Today, I remain busy with all things motorcyclist safety, with most of my time devoted to developing and testing programs that could benefit riders and their safety. This includes certification and development of RiderCoaches, RiderCoach Trainers, and Quality Assurance Specialists. I also received the 2023 State Motorcycle Safety Association Outstanding Contribution Award. I’m blessed to be surrounded by dedicated and competent staff and support, which of course includes my wife Carolyn.

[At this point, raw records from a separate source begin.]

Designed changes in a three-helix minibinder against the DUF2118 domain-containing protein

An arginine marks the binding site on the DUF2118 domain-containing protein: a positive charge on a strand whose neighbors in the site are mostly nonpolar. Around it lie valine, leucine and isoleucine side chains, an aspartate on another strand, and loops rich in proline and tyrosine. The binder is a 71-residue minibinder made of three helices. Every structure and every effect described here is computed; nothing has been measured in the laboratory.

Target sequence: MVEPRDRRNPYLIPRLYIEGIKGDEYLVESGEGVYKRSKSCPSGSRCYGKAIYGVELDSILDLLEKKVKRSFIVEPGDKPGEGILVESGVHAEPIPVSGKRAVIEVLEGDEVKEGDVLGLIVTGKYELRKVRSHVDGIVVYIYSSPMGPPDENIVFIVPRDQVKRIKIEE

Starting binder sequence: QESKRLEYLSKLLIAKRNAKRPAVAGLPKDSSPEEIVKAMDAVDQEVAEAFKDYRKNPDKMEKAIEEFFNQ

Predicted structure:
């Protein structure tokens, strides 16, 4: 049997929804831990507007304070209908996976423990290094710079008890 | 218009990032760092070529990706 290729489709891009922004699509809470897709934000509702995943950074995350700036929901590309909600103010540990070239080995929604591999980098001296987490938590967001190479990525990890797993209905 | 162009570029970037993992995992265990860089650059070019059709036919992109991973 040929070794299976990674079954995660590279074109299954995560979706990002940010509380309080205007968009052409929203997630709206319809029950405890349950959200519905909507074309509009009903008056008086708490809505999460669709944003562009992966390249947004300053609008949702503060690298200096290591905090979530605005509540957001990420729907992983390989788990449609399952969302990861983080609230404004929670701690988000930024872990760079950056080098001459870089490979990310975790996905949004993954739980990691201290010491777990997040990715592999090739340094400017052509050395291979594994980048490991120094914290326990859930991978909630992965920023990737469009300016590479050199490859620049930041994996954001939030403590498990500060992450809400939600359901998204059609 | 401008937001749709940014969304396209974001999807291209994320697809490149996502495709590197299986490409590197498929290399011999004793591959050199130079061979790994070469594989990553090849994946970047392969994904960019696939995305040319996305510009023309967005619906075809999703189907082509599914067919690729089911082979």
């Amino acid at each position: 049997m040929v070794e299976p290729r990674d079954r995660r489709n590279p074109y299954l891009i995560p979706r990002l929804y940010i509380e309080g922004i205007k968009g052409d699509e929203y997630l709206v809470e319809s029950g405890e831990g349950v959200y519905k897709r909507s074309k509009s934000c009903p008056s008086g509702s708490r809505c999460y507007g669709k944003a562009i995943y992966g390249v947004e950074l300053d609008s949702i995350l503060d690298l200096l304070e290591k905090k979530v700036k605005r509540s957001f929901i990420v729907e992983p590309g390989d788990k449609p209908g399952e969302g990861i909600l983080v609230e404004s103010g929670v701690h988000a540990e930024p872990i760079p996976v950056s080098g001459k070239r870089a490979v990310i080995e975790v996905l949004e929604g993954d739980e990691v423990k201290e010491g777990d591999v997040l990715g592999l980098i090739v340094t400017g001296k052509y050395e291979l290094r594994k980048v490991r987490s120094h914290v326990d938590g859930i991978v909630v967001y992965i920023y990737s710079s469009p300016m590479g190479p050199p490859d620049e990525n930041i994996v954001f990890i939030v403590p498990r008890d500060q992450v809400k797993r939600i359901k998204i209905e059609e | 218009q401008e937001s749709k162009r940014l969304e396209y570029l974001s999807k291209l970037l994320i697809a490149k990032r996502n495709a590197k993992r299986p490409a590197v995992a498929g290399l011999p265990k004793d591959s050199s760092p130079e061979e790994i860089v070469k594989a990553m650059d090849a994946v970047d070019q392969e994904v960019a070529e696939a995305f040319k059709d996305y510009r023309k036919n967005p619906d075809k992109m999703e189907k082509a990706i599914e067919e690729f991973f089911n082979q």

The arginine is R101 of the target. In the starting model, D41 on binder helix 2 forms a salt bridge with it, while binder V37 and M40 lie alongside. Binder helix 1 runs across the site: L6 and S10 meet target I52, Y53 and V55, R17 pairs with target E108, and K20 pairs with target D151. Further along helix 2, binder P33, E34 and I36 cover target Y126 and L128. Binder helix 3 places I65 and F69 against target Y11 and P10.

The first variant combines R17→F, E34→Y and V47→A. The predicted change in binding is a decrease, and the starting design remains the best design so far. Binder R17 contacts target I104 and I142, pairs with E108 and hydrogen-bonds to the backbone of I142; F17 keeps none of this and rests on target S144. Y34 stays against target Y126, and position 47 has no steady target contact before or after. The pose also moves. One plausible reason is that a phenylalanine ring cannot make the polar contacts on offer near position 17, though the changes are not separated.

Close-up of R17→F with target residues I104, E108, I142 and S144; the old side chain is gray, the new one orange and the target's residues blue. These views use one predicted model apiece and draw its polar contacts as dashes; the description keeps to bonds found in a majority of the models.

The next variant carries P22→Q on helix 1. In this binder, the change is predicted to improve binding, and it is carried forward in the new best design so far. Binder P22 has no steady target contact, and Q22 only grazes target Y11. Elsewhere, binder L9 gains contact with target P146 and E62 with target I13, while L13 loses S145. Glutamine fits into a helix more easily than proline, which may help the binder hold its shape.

I remain optimistic for the future of MSF’s programs and activities, and appreciate its noble mission in the pursuit of motorcyclist safety. I also maintain a strong belief in the value of rider education and training. I think that through MSF, rider education and training is doing as much as reasonably possible within its resources and national priorities to contribute to the federal Safe System Approach and Zero Fatality initiatives.
I’m forever thankful for the opportunities that have come my way, and my appreciation will never end. I’m eager to continue to offer contributions that may make a positive difference in the lives of those who make motorcycling part of their lives. I remain grateful for the work that MSF staff, RiderCoaches, RiderCoach Trainers, Quality Assurance Specialists, and program administrators have done in the name of motorcyclist safety. A heartfelt thanks to all of you and to MSF! I hope to see you out there.
Dr. Raymond Joseph Ochs is Vice President of Training Systems for the Motorcycle Safety Foundation, where he is responsible for course development, RiderCoach certification, and quality assurance. He became an MSF-certified Instructor in 1973 and a Chief Instructor in 1980. He joined MSF staff full time in 2002.